● **Task to carry out**
Omitting any pictures, transcribe the entries below exactly.

● **Extracted information**

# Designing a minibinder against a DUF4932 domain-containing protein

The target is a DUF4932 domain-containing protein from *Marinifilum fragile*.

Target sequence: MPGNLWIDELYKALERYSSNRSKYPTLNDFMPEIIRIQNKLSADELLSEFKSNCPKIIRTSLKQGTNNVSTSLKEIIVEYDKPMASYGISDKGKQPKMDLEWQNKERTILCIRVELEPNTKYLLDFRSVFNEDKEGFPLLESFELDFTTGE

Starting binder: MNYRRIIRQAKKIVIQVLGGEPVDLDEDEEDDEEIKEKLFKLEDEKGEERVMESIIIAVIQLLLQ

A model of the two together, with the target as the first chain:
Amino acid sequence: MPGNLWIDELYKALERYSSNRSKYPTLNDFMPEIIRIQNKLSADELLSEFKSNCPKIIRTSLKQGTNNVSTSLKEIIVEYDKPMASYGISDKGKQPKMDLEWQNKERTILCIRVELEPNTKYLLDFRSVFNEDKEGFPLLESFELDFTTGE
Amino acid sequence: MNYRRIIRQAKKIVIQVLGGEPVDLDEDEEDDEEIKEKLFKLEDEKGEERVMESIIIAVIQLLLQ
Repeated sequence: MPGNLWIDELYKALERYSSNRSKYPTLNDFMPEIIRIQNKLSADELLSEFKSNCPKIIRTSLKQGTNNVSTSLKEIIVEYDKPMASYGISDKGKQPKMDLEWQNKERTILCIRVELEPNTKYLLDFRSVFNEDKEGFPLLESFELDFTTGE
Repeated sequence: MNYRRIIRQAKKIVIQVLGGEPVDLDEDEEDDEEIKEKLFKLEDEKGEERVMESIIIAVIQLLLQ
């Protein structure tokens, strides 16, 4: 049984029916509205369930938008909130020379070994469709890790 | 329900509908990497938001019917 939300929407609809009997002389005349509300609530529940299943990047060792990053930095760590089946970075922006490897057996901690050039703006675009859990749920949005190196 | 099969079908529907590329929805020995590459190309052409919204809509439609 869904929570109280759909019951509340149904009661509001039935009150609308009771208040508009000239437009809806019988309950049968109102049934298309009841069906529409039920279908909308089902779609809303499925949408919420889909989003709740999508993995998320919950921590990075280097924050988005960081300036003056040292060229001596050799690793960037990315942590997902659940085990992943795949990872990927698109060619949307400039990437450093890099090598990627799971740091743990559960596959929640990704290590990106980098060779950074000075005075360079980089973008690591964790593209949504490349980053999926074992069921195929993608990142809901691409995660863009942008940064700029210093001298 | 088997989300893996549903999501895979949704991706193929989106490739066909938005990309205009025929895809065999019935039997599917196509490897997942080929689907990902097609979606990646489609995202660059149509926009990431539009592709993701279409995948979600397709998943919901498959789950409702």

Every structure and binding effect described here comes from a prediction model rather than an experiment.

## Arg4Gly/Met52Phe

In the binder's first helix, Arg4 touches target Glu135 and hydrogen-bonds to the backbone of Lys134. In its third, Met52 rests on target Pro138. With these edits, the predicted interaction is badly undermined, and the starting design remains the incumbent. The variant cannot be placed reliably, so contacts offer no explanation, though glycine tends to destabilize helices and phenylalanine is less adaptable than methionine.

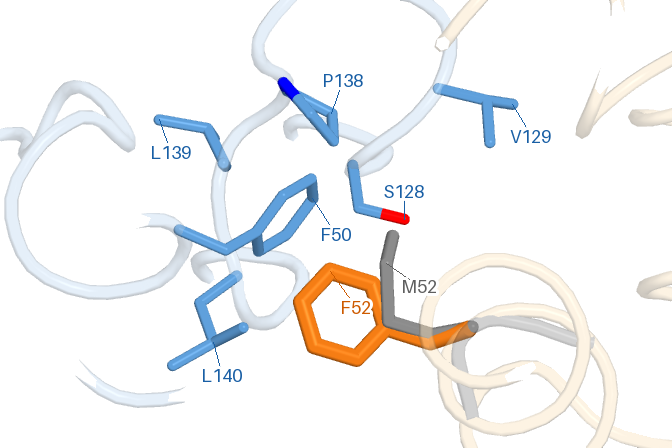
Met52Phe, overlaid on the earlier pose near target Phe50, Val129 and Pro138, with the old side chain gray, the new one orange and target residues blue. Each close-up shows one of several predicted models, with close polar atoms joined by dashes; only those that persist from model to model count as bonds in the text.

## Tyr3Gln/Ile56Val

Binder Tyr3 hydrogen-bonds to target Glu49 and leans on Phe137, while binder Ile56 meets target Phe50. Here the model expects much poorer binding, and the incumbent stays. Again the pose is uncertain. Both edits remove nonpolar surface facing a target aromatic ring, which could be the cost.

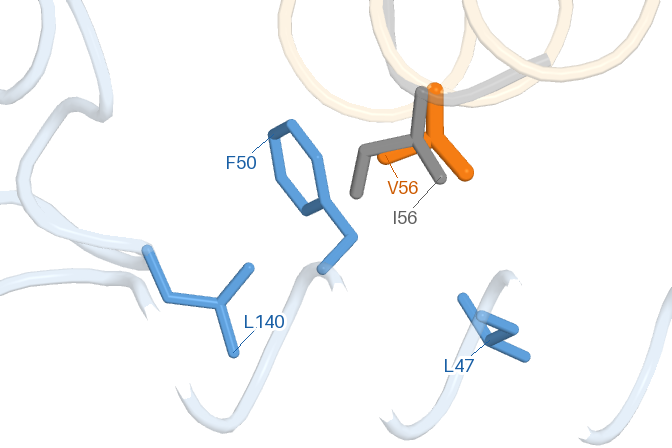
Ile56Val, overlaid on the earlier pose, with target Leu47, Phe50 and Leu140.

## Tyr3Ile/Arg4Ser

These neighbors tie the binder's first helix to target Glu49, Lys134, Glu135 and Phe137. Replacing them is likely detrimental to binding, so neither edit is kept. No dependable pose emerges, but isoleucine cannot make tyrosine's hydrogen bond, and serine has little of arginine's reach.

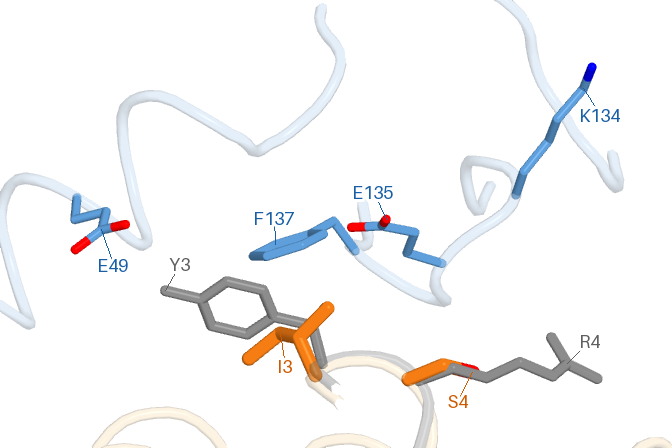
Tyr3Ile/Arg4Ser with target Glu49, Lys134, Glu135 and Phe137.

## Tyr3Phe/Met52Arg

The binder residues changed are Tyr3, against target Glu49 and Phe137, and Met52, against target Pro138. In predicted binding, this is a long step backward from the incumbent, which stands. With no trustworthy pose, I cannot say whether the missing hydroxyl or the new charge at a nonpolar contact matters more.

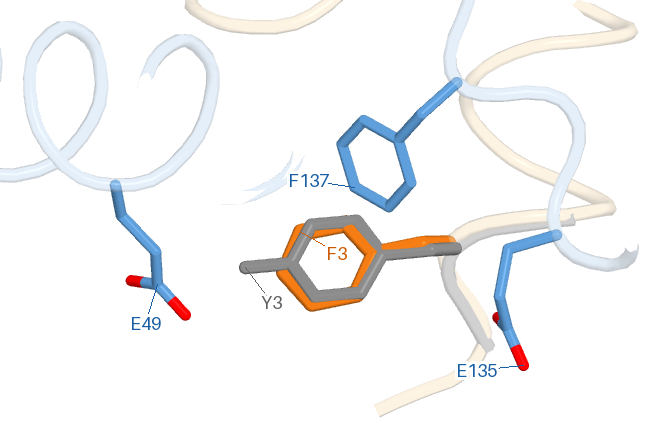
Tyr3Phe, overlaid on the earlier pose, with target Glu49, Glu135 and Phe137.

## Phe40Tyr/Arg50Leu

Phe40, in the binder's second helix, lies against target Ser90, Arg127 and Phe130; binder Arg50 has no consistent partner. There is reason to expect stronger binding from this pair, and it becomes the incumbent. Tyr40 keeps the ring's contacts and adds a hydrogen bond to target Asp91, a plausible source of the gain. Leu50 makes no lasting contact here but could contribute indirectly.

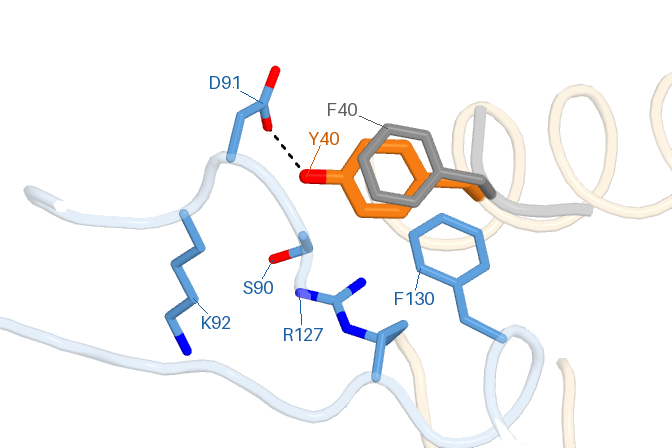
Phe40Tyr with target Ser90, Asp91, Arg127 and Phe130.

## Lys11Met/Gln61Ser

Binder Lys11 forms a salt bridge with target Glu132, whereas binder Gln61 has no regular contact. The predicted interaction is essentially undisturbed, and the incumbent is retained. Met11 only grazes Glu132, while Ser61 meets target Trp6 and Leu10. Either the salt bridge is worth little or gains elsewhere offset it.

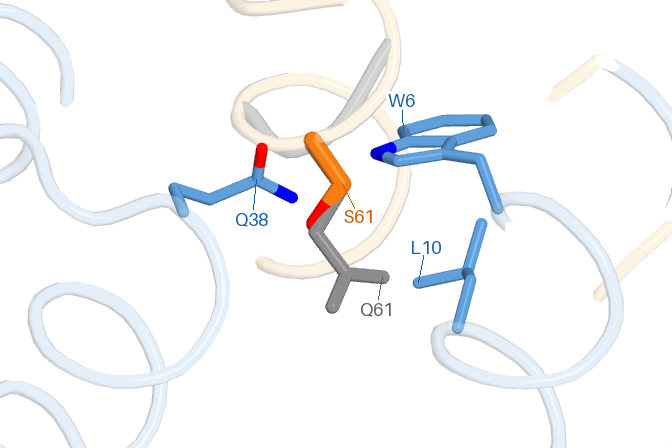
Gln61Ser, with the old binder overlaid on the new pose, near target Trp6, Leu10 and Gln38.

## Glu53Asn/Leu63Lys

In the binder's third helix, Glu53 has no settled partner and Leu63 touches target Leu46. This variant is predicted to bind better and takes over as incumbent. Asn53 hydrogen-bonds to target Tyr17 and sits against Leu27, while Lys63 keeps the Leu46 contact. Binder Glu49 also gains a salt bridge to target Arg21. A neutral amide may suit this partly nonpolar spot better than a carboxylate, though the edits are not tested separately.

● **Reply to the exercise**
# Designing a minibinder against a DUF4932 domain-containing protein

The target is a DUF4932 domain-containing protein from *Marinifilum fragile*.

Target sequence: MPGNLWIDELYKALERYSSNRSKYPTLNDFMPEIIRIQNKLSADELLSEFKSNCPKIIRTSLKQGTNNVSTSLKEIIVEYDKPMASYGISDKGKQPKMDLEWQNKERTILCIRVELEPNTKYLLDFRSVFNEDKEGFPLLESFELDFTTGE

Starting binder: MNYRRIIRQAKKIVIQVLGGEPVDLDEDEEDDEEIKEKLFKLEDEKGEERVMESIIIAVIQLLLQ

A model of the two together, with the target as the first chain:
Amino acid sequence: MPGNLWIDELYKALERYSSNRSKYPTLNDFMPEIIRIQNKLSADELLSEFKSNCPKIIRTSLKQGTNNVSTSLKEIIVEYDKPMASYGISDKGKQPKMDLEWQNKERTILCIRVELEPNTKYLLDFRSVFNEDKEGFPLLESFELDFTTGE
Amino acid sequence: MNYRRIIRQAKKIVIQVLGGEPVDLDEDEEDDEEIKEKLFKLEDEKGEERVMESIIIAVIQLLLQ
Repeated sequence: MPGNLWIDELYKALERYSSNRSKYPTLNDFMPEIIRIQNKLSADELLSEFKSNCPKIIRTSLKQGTNNVSTSLKEIIVEYDKPMASYGISDKGKQPKMDLEWQNKERTILCIRVELEPNTKYLLDFRSVFNEDKEGFPLLESFELDFTTGE
Repeated sequence: MNYRRIIRQAKKIVIQVLGGEPVDLDEDEEDDEEIKEKLFKLEDEKGEERVMESIIIAVIQLLLQ
């Protein structure tokens, strides 16, 4: 049984029916509205369930938008909130020379070994469709890790 | 329900509908990497938001019917 939300929407609809009997002389005349509300609530529940299943990047060792990053930095760590089946970075922006490897057996901690050039703006675009859990749920949005190196 | 099969079908529907590329929805020995590459190309052409919204809509439609 869904929570109280759909019951509340149904009661509001039935009150609308009771208040508009000239437009809806019988309950049968109102049934298309009841069906529409039920279908909308089902779609809303499925949408919420889909989003709740999508993995998320919950921590990075280097924050988005960081300036003056040292060229001596050799690793960037990315942590997902659940085990992943795949990872990927698109060619949307400039990437450093890099090598990627799971740091743990559960596959929640990704290590990106980098060779950074000075005075360079980089973008690591964790593209949504490349980053999926074992069921195929993608990142809901691409995660863009942008940064700029210093001298 | 088997989300893996549903999501895979949704991706193929989106490739066909938005990309205009025929895809065999019935039997599917196509490897997942080929689907990902097609979606990646489609995202660059149509926009990431539009592709993701279409995948979600397709998943919901498959789950409702």

Every structure and binding effect described here comes from a prediction model rather than an experiment.

## Arg4Gly/Met52Phe

In the binder's first helix, Arg4 touches target Glu135 and hydrogen-bonds to the backbone of Lys134. In its third, Met52 rests on target Pro138. With these edits, the predicted interaction is badly undermined, and the starting design remains the incumbent. The variant cannot be placed reliably, so contacts offer no explanation, though glycine tends to destabilize helices and phenylalanine is less adaptable than methionine.

Met52Phe, overlaid on the earlier pose near target Phe50, Val129 and Pro138, with the old side chain gray, the new one orange and target residues blue. Each close-up shows one of several predicted models, with close polar atoms joined by dashes; only those that persist from model to model count as bonds in the text.

## Tyr3Gln/Ile56Val

Binder Tyr3 hydrogen-bonds to target Glu49 and leans on Phe137, while binder Ile56 meets target Phe50. Here the model expects much poorer binding, and the incumbent stays. Again the pose is uncertain. Both edits remove nonpolar surface facing a target aromatic ring, which could be the cost.

Ile56Val, overlaid on the earlier pose, with target Leu47, Phe50 and Leu140.

## Tyr3Ile/Arg4Ser

These neighbors tie the binder's first helix to target Glu49, Lys134, Glu135 and Phe137. Replacing them is likely detrimental to binding, so neither edit is kept. No dependable pose emerges, but isoleucine cannot make tyrosine's hydrogen bond, and serine has little of arginine's reach.

Tyr3Ile/Arg4Ser with target Glu49, Lys134, Glu135 and Phe137.

## Tyr3Phe/Met52Arg

The binder residues changed are Tyr3, against target Glu49 and Phe137, and Met52, against target Pro138. In predicted binding, this is a long step backward from the incumbent, which stands. With no trustworthy pose, I cannot say whether the missing hydroxyl or the new charge at a nonpolar contact matters more.

Tyr3Phe, overlaid on the earlier pose, with target Glu49, Glu135 and Phe137.

## Phe40Tyr/Arg50Leu

Phe40, in the binder's second helix, lies against target Ser90, Arg127 and Phe130; binder Arg50 has no consistent partner. There is reason to expect stronger binding from this pair, and it becomes the incumbent. Tyr40 keeps the ring's contacts and adds a hydrogen bond to target Asp91, a plausible source of the gain. Leu50 makes no lasting contact here but could contribute indirectly.

Phe40Tyr with target Ser90, Asp91, Arg127 and Phe130.

## Lys11Met/Gln61Ser

Binder Lys11 forms a salt bridge with target Glu132, whereas binder Gln61 has no regular contact. The predicted interaction is essentially undisturbed, and the incumbent is retained. Met11 only grazes Glu132, while Ser61 meets target Trp6 and Leu10. Either the salt bridge is worth little or gains elsewhere offset it.

Gln61Ser, with the old binder overlaid on the new pose, near target Trp6, Leu10 and Gln38.

## Glu53Asn/Leu63Lys

In the binder's third helix, Glu53 has no settled partner and Leu63 touches target Leu46. This variant is predicted to bind better and takes over as incumbent. Asn53 hydrogen-bonds to target Tyr17 and sits against Leu27, while Lys63 keeps the Leu46 contact. Binder Glu49 also gains a salt bridge to target Arg21. A neutral amide may suit this partly nonpolar spot better than a carboxylate, though the edits are not tested separately.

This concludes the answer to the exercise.